Let $f \colon X \to \mathbb P^n$, $n \geq 2$, be a holomorphic map from a compact Riemann surface $X$ and whose image $f(X)$ is a smooth projective curve. There are two notions of degree for such a map $f$:
the degree $d_1$ as the degree of the map of Riemann surfaces $\widetilde f: X \to f(X)$ which is the number of sheets of the ramified covering;
the degree $d_2$ of any divisor in the associated linear system $|f|$, or the degree of the hyperplane divisor $f^*(H)$.
We know that these notions of degree are different and are related: $d_2 = d_1 \cdot \deg f(X)$.
Passing to homology, we see that $f$ induces the following maps:
- $\widetilde f_* \colon H_2(X) \to H_2(f(X))$. Since both groups are isomorphic to $\mathbb Z$, this is given by $\widetilde f_*[1] = k[1]$ and one can show that $k=d_1$ (up to a sign).

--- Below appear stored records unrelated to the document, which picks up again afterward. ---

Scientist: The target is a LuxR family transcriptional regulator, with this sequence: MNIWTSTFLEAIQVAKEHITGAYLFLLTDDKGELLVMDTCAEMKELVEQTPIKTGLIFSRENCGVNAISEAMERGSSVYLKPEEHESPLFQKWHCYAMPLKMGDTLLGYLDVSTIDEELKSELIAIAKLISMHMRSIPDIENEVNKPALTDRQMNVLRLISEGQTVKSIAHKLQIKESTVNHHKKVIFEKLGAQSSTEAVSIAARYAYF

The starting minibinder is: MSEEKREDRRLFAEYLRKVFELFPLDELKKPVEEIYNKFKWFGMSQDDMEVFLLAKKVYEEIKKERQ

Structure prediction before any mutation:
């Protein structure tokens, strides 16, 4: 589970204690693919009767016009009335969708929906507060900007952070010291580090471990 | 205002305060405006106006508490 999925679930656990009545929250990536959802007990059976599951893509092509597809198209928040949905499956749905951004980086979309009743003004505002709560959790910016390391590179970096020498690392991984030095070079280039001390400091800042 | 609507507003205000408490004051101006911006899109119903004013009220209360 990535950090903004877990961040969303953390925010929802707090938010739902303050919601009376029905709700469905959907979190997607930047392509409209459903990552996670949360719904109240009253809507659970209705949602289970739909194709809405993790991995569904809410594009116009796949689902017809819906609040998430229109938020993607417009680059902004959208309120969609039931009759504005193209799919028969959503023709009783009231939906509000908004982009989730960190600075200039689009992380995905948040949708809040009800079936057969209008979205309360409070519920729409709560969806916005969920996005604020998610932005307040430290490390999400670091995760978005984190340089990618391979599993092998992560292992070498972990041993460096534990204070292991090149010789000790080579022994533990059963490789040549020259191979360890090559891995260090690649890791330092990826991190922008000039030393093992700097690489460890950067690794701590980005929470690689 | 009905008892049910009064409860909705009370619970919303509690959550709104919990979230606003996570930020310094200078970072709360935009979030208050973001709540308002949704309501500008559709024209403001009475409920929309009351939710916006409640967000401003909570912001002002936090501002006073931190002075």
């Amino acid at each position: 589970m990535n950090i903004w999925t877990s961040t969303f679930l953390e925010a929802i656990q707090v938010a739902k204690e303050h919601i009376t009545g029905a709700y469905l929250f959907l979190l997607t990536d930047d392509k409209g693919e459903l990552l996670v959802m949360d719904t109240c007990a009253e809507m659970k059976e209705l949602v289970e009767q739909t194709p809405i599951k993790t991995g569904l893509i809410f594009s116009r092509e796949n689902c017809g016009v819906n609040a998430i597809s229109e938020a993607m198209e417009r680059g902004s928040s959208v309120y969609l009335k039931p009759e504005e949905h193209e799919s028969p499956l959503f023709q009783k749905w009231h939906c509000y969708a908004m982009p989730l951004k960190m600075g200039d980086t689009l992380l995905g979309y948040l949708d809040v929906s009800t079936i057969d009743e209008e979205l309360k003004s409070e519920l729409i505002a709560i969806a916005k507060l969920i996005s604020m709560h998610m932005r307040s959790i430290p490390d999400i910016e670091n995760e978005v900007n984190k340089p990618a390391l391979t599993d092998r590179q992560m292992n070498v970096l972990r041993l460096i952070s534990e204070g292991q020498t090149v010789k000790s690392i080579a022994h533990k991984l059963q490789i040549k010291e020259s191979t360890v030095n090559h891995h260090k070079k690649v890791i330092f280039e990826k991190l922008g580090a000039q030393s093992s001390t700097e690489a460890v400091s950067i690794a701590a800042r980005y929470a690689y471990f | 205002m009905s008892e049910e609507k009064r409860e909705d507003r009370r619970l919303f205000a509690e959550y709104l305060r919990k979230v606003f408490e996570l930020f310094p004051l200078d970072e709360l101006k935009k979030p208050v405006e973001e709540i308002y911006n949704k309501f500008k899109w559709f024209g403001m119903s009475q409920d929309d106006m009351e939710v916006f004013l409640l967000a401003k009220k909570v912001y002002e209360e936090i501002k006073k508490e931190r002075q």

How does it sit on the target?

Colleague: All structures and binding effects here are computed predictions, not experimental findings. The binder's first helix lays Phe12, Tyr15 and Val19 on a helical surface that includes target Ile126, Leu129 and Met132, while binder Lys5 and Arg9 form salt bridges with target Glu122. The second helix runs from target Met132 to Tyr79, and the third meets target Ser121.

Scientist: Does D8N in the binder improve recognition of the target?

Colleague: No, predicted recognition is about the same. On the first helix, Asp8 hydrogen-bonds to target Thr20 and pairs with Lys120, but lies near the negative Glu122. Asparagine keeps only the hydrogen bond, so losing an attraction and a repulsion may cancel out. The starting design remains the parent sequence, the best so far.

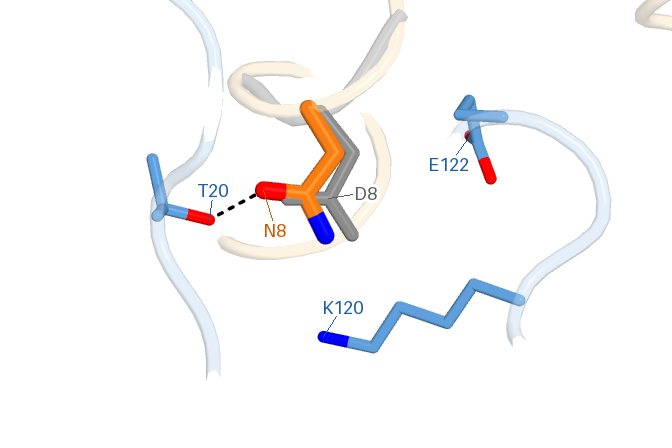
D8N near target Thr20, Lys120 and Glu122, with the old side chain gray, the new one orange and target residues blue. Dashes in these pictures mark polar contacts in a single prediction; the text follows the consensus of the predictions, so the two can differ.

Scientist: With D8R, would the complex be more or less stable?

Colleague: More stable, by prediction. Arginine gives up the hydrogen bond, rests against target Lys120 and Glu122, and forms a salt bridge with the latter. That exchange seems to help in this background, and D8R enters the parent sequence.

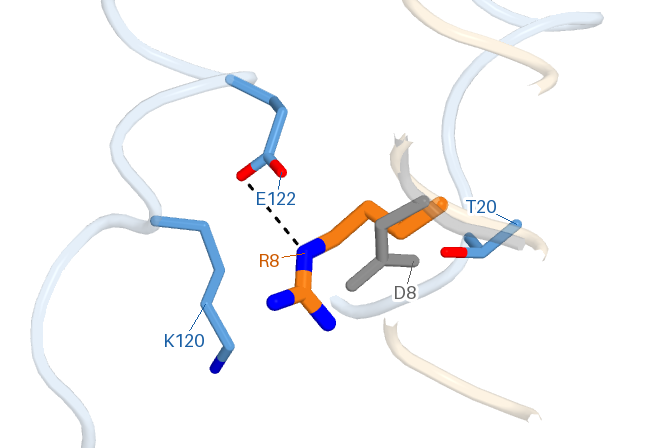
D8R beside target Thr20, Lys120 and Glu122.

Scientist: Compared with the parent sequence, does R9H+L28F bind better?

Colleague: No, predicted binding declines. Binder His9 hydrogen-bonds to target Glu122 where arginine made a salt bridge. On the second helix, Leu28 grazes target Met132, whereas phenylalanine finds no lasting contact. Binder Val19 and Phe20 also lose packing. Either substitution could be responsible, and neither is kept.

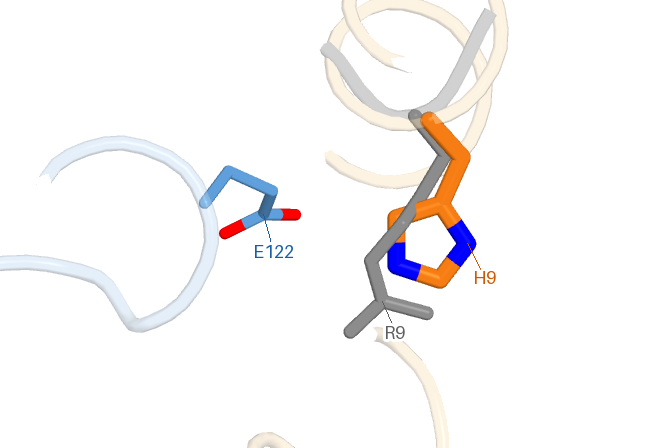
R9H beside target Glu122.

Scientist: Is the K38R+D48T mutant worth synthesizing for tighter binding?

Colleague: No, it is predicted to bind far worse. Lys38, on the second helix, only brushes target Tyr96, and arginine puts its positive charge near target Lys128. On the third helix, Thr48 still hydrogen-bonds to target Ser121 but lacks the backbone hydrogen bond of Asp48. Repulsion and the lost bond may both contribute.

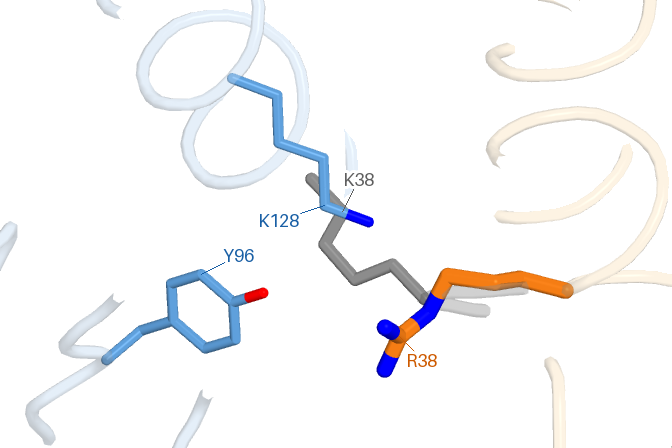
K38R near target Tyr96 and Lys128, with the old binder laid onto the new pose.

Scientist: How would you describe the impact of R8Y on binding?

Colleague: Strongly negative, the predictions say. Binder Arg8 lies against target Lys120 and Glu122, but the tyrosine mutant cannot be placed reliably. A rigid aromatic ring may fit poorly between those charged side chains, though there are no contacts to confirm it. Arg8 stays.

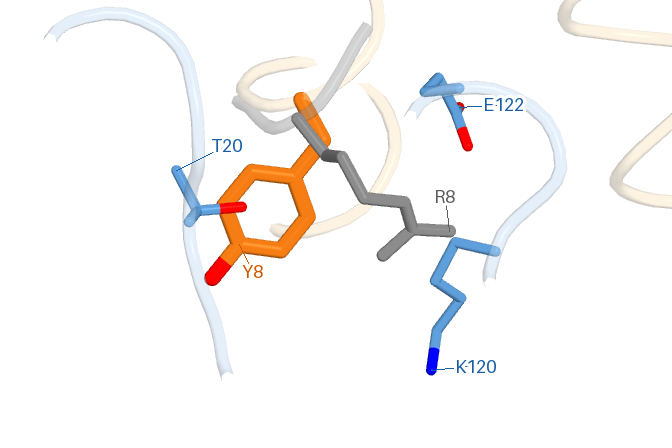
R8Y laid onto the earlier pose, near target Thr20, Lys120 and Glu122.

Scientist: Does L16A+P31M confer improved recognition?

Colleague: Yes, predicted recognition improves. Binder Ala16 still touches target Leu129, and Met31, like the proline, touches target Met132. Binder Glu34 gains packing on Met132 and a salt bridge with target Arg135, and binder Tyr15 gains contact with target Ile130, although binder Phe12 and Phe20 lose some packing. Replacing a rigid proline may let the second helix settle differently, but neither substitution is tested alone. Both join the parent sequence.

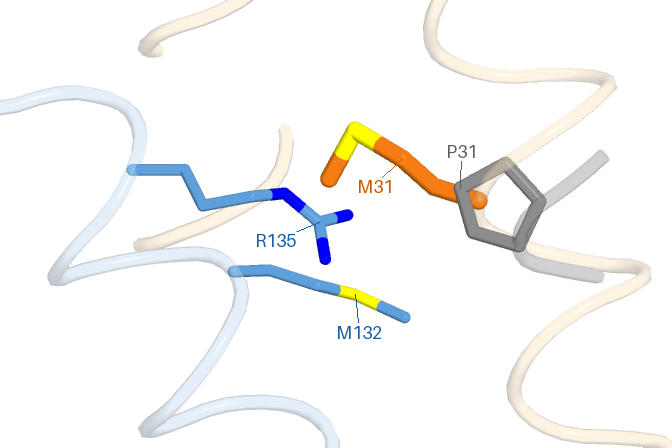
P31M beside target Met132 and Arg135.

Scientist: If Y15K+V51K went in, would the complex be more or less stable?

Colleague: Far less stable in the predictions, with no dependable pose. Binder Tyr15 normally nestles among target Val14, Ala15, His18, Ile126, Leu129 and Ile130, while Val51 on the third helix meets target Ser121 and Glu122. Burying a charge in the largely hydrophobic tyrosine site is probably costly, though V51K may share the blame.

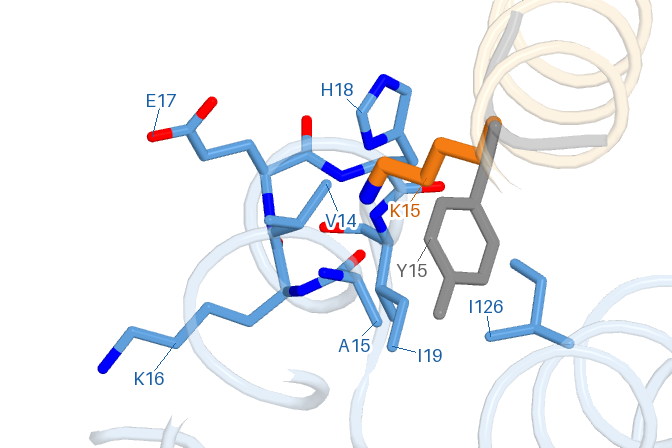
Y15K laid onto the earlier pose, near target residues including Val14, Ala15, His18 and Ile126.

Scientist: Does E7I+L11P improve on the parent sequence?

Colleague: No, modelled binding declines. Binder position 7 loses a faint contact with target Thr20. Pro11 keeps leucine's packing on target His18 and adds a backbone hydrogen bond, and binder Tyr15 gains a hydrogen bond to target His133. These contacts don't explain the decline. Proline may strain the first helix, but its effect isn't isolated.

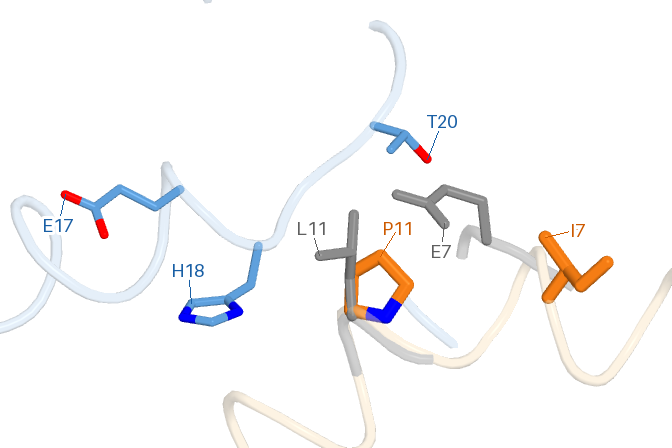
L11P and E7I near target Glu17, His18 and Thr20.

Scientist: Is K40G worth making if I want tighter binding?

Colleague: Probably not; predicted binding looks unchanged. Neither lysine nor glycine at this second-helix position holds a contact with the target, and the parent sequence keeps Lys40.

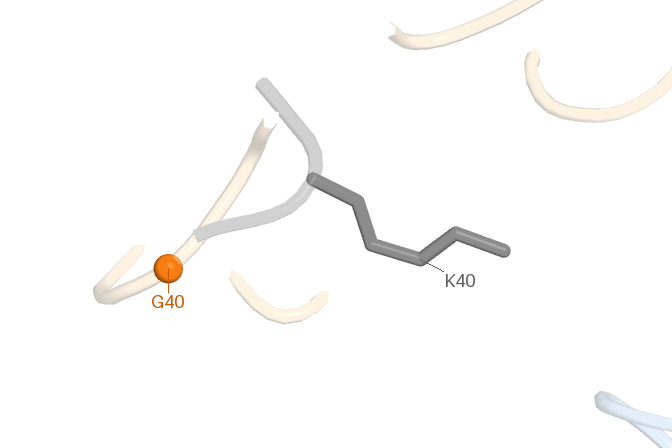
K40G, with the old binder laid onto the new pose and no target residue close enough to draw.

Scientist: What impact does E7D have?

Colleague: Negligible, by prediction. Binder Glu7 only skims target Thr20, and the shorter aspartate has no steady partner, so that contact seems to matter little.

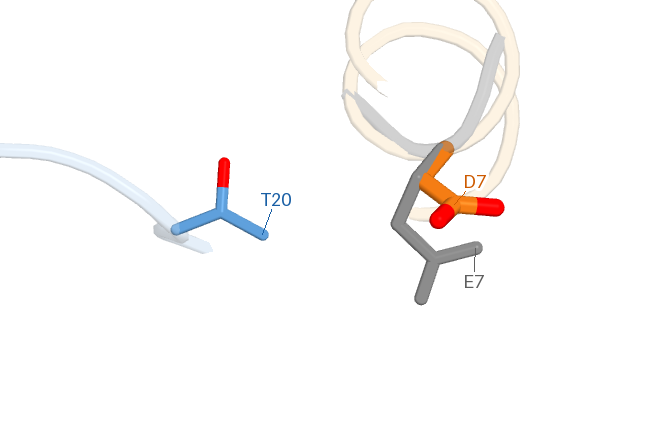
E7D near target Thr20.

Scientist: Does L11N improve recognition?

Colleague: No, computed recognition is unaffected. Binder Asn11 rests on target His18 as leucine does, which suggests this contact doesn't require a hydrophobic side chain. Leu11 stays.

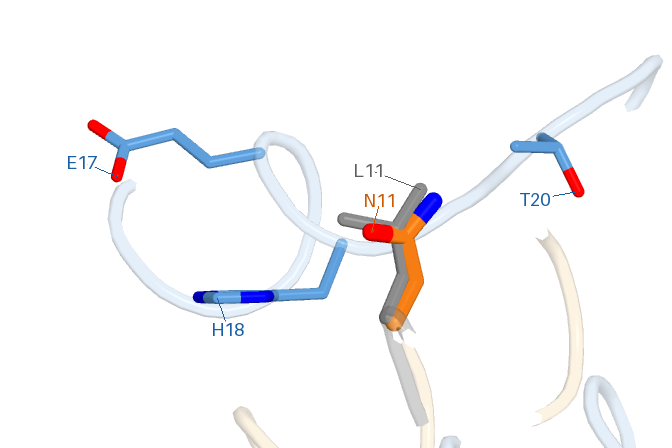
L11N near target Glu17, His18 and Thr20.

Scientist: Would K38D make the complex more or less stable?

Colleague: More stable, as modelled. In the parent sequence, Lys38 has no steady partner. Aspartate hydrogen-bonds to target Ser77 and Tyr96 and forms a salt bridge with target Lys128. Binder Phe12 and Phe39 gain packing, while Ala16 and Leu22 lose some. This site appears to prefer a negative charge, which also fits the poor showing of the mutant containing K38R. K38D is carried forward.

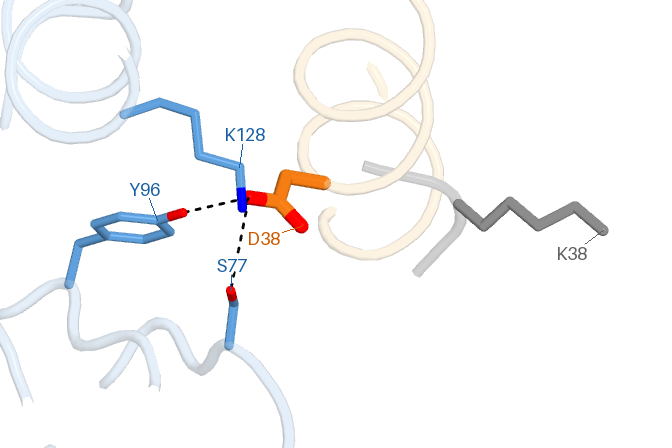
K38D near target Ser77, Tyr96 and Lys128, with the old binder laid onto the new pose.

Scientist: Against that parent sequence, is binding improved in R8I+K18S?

- $f_* \colon H_2(X) \to H_2(\mathbb P^n)$. Both groups are again isomorphic to $\mathbb Z$, so this map is $f_*[1] = m[1]$ for some $m$. Is it true that $m = d_2$ (up to a sign)?
Due to the formula relating $d_1$ to $d_2$, we can reformulate the above question in the following form. We have $f = i \circ \widetilde f$, where $i\colon f(X) \hookrightarrow \mathbb P^n$. This map descends to $f_* = i_* \circ \widetilde f_*$, where $i_* \colon H_2(f(X)) \to H_2(\mathbb P^n)$. Since the latter spaces are isomorphic to $\mathbb Z$, we have $i_*[1] = l[1]$. Thus, having $m=d_2$ is equivalent to having $l = \deg f(X)$. Thus, the equivalent question is whether $\deg f(X) = l$ (up to a sign)?